### [Exercise]
Every line with the string "near" should be copied from the data.

### [Raw data]
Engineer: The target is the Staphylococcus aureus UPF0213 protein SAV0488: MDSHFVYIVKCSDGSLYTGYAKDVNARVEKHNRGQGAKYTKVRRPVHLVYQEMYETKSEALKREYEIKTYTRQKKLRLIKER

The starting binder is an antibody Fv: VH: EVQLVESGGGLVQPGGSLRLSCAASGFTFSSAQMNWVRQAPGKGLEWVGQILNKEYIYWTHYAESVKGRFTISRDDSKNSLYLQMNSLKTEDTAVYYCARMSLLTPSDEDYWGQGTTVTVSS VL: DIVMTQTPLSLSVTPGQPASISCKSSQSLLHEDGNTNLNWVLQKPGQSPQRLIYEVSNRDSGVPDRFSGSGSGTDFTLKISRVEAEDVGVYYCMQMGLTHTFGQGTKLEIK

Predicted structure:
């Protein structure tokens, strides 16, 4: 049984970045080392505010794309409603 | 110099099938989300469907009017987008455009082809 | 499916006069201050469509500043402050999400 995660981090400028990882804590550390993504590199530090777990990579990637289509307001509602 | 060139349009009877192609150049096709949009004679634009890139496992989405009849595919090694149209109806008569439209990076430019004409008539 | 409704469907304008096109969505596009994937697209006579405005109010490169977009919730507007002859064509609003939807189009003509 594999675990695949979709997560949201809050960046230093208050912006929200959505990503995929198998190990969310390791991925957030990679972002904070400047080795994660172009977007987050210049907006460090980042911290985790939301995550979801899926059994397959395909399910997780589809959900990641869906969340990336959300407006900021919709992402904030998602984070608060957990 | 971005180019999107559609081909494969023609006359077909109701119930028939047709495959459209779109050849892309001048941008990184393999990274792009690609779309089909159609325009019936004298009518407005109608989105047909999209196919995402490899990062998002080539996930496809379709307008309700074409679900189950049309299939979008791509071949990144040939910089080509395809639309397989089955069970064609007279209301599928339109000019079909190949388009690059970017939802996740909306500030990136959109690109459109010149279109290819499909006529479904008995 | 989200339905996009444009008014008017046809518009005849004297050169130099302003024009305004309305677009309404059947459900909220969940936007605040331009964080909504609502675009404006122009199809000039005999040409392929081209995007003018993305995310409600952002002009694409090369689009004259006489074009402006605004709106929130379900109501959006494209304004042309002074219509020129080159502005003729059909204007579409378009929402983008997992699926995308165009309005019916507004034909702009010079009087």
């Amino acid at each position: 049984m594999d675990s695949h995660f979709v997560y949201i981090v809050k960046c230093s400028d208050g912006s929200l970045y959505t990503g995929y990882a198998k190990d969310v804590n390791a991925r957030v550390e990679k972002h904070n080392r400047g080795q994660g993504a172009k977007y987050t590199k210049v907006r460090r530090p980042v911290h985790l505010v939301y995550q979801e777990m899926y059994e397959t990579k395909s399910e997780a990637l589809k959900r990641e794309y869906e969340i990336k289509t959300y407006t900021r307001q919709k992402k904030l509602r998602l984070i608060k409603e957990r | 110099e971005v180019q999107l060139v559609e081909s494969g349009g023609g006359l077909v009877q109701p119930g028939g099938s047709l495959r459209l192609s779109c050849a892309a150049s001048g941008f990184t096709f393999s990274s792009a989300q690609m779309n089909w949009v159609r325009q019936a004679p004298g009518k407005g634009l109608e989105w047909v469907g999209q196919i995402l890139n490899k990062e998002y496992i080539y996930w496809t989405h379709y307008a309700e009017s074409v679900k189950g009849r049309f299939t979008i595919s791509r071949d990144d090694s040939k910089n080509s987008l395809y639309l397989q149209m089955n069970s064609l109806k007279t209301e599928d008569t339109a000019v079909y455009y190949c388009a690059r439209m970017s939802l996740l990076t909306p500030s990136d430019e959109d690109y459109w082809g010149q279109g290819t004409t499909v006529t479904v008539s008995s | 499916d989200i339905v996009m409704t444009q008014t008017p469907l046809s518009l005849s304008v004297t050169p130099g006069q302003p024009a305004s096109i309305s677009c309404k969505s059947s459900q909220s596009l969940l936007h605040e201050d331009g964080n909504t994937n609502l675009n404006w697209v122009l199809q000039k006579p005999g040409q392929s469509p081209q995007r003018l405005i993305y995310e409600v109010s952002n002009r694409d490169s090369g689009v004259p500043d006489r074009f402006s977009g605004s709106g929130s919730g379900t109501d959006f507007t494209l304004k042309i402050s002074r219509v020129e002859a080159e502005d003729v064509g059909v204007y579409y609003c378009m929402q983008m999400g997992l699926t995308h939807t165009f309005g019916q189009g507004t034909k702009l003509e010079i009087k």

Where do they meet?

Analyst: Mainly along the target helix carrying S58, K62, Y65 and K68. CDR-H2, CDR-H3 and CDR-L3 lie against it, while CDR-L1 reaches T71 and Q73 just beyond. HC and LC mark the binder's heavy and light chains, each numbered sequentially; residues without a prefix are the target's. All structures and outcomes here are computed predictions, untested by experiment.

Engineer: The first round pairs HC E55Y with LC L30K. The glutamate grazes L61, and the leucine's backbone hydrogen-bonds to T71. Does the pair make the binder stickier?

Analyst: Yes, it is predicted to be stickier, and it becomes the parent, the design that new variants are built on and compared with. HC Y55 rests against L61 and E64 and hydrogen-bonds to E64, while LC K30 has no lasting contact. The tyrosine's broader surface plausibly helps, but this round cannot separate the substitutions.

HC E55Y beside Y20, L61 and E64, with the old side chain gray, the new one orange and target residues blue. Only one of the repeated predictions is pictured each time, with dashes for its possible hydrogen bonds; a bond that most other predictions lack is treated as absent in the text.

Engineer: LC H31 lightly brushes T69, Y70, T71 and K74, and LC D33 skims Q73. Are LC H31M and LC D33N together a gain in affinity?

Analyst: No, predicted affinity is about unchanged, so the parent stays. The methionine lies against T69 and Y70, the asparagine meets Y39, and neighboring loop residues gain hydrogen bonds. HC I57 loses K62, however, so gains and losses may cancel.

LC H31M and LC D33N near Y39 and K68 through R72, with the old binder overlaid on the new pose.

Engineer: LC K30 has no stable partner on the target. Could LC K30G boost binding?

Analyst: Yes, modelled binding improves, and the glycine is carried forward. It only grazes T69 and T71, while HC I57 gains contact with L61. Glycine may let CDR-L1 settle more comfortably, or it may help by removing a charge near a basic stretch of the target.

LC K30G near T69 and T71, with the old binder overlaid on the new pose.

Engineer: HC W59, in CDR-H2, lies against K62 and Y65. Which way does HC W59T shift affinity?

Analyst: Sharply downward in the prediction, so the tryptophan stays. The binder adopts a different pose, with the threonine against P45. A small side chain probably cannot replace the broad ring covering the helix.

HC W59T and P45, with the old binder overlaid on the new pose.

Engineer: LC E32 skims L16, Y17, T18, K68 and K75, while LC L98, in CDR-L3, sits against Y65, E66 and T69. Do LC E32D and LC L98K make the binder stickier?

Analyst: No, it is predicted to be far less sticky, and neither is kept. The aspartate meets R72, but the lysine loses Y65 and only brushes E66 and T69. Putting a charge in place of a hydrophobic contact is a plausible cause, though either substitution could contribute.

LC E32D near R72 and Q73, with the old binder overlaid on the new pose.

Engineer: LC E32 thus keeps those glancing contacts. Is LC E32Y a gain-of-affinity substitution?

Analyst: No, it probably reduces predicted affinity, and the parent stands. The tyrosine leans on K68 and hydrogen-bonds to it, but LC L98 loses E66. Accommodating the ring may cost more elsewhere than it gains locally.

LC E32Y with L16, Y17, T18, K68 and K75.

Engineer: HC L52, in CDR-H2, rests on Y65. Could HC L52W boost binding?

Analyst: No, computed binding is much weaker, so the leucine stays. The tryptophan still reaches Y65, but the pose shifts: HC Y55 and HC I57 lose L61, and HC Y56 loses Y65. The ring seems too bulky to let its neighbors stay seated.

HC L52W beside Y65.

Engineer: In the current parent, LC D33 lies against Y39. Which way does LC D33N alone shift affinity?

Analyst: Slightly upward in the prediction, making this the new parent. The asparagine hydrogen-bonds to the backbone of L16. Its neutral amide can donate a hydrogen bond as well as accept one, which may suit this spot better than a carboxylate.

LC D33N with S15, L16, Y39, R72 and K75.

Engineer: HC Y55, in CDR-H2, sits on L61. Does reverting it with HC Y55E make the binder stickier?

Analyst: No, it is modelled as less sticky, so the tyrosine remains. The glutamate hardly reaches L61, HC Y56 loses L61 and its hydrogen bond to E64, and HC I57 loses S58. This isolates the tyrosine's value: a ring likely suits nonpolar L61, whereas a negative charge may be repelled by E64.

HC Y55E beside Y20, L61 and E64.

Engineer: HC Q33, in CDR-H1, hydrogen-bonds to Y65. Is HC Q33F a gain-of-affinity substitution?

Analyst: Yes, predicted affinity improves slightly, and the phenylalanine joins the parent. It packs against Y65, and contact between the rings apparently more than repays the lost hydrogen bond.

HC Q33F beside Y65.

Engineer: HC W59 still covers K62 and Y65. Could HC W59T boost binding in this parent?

### [Reply]
LC H31M and LC D33N near Y39 and K68 through R72, with the old binder overlaid on the new pose.
Analyst: Yes, modelled binding improves, and the glycine is carried forward. It only grazes T69 and T71, while HC I57 gains contact with L61. Glycine may let CDR-L1 settle more comfortably, or it may help by removing a charge near a basic stretch of the target.
LC K30G near T69 and T71, with the old binder overlaid on the new pose.
LC E32D near R72 and Q73, with the old binder overlaid on the new pose.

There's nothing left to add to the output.